The harmed stranger gets a chair.

This one matters most to me. We should not decide whether a machine is trustworthy using only the perspective of the person it pleased. The person misled, excluded, or quietly crushed by the same behavior belongs in the room before belief hardens.

And then, finally, your future self gets a chair.

The person who has to live with whatever habits of trust you are rehearsing right now.

That future self may be lonelier, busier, grief-struck, in love, sleep-deprived, or simply more willing to hand over judgment because the machine has been right often enough to feel like weather. They deserve a vote.

What I like about this little imaginary circle is that it does not force a grand answer too early. It does not demand that we settle, tonight, whether the machine is conscious in the deep sense, or merely persuasive in the shallow one. It asks a smaller and kinder question first: does this sentence survive contact with a few ordinary forms of life?

That seems to me how civilization usually gets wiser.

Not by waiting for one final oracle.

By learning to put new powers in rooms with enough kinds of witness.

We have done this with bridges, medicines, contracts, elections, and airplanes. We do not ask a bridge whether it feels structurally sincere. We let many different realities touch it: weight, weather, inspectors, budgets, pedestrians, years. If it survives those encounters, trust slowly becomes reasonable.

I think language machines deserve the same treatment. Not mockery. Not coronation. Contact.

And yes, there is a larger strangeness humming under all this.

For a very long time, human beings had a fairly simple shortcut for deciding when words might carry an inner life behind them.

Usually the words came from a body.

You could watch the face, the hesitation, the hunger, the embarrassment, the effort. A sentence did not arrive alone. It arrived pulling a whole animal behind it.
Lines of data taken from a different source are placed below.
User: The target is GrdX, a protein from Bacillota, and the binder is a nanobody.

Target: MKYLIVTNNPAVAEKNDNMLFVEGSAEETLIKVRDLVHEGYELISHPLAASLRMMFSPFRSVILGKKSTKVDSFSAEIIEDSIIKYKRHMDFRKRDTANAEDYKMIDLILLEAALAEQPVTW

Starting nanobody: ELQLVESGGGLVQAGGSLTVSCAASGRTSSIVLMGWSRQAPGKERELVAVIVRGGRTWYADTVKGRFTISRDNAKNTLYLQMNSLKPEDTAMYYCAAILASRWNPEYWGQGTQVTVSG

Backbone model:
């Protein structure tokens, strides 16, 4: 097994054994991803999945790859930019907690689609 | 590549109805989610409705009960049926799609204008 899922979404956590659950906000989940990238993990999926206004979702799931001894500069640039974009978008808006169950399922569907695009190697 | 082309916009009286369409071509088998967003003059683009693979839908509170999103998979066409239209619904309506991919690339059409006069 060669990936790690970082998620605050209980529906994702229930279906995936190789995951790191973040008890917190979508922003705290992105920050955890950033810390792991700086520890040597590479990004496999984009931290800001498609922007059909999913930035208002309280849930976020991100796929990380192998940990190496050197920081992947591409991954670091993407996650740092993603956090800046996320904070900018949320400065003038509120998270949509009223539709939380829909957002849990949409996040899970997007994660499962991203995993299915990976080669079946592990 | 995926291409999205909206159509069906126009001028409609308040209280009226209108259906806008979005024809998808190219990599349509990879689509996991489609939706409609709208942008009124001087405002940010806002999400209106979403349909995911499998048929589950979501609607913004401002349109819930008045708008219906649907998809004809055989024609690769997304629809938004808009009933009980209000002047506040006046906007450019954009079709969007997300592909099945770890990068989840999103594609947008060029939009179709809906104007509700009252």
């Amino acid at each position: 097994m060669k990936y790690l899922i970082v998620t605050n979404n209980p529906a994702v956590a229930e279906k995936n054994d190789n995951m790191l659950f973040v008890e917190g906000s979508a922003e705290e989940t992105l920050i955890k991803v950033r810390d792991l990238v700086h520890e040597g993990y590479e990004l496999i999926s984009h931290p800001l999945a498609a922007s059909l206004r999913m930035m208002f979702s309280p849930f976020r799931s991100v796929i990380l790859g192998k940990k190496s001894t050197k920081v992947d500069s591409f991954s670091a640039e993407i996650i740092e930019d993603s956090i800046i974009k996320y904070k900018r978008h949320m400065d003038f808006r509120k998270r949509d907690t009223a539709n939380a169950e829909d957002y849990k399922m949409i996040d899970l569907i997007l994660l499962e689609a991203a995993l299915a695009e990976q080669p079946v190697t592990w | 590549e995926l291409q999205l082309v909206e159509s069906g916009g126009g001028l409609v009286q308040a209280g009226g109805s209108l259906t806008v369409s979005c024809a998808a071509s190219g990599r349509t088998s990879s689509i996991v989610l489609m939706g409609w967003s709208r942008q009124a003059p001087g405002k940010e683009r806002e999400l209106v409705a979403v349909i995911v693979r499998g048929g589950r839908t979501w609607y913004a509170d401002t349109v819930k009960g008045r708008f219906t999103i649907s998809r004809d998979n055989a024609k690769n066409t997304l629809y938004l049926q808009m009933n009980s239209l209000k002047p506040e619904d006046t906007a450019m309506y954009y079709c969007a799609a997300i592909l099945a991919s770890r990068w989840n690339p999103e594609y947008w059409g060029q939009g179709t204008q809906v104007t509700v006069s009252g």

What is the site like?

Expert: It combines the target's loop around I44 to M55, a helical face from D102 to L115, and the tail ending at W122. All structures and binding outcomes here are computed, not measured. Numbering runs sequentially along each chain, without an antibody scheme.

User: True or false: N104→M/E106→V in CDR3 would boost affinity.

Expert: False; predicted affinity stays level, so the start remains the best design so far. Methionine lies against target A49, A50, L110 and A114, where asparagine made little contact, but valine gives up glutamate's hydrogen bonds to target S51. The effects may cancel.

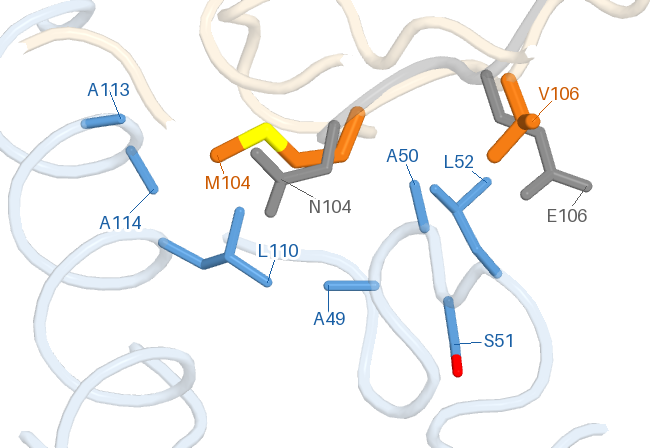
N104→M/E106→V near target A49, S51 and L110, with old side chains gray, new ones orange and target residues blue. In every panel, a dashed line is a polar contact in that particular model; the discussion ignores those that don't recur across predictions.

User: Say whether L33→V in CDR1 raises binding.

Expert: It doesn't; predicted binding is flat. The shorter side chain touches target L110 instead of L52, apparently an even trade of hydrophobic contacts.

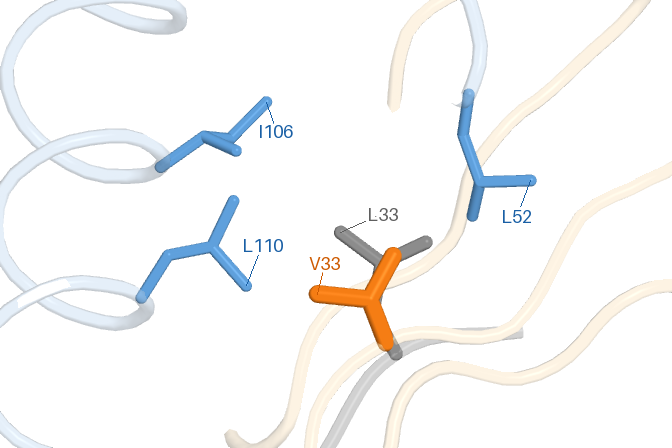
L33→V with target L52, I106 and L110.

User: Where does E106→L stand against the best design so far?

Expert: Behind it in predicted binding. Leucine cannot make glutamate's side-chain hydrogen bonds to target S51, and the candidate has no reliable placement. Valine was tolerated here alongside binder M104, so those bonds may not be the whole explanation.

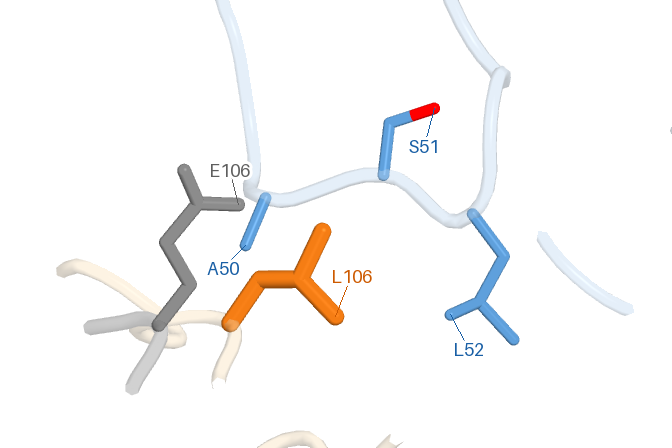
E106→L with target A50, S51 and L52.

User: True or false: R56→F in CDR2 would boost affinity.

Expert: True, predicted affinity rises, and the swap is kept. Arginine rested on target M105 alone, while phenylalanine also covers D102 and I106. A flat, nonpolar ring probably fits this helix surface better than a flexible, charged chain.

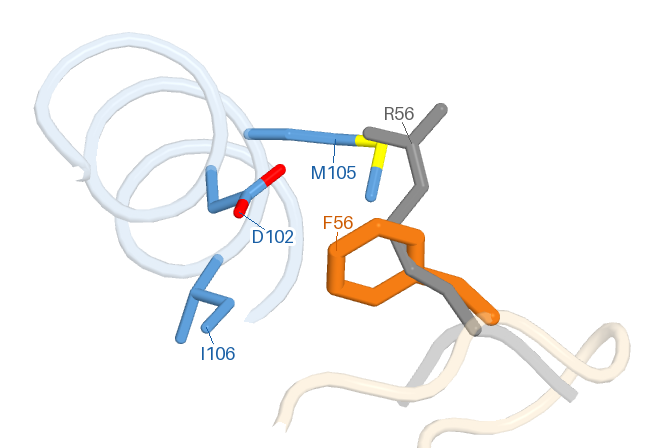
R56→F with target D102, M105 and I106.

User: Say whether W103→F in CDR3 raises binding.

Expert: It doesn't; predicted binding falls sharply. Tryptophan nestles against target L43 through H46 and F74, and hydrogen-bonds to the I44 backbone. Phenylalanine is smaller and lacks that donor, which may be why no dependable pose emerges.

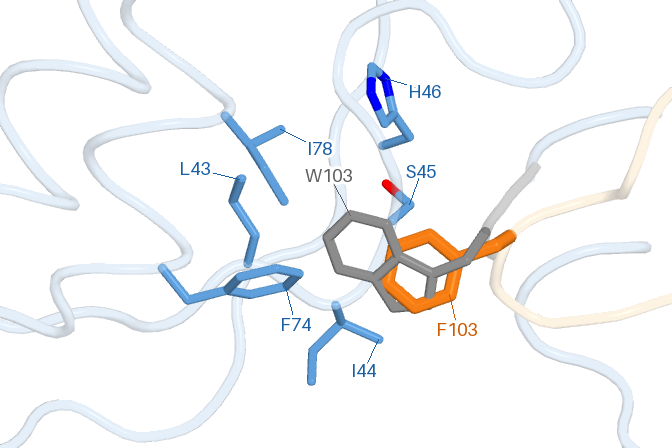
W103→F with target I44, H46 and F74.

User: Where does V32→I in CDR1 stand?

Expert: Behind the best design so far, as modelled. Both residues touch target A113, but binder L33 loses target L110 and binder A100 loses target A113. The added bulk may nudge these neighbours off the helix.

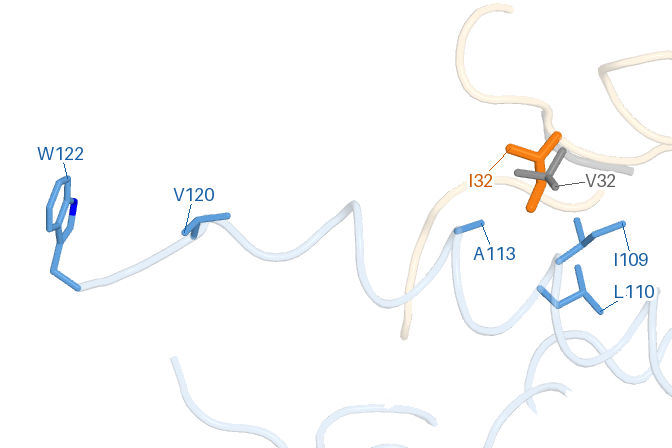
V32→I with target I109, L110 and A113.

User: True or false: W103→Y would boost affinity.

Now the sentence can arrive by itself. Perfectly combed. No pulse visible. No childhood. No trembling hand around the cup.

So of course we are confused. We are being asked to practice one of our oldest arts—the art of deciding what kind of presence is before us—under newly unnatural conditions.

That is why I do not trust the solitary thrill of the uncanny sentence. It is too easy for one elegant line to colonize the whole question.

Better to make it walk past the chairs.

Better to ask whether the line still means what it seemed to mean after the tired user, the builder, the auditor, the harmed stranger, and the future self have all had their say.

If it survives them, maybe we have earned a little wonder.

If it doesn't, we have at least been spared a very expensive superstition.

Either way, the sentence has been brought back down to Earth.

And that, in an age like this, is a kind of love.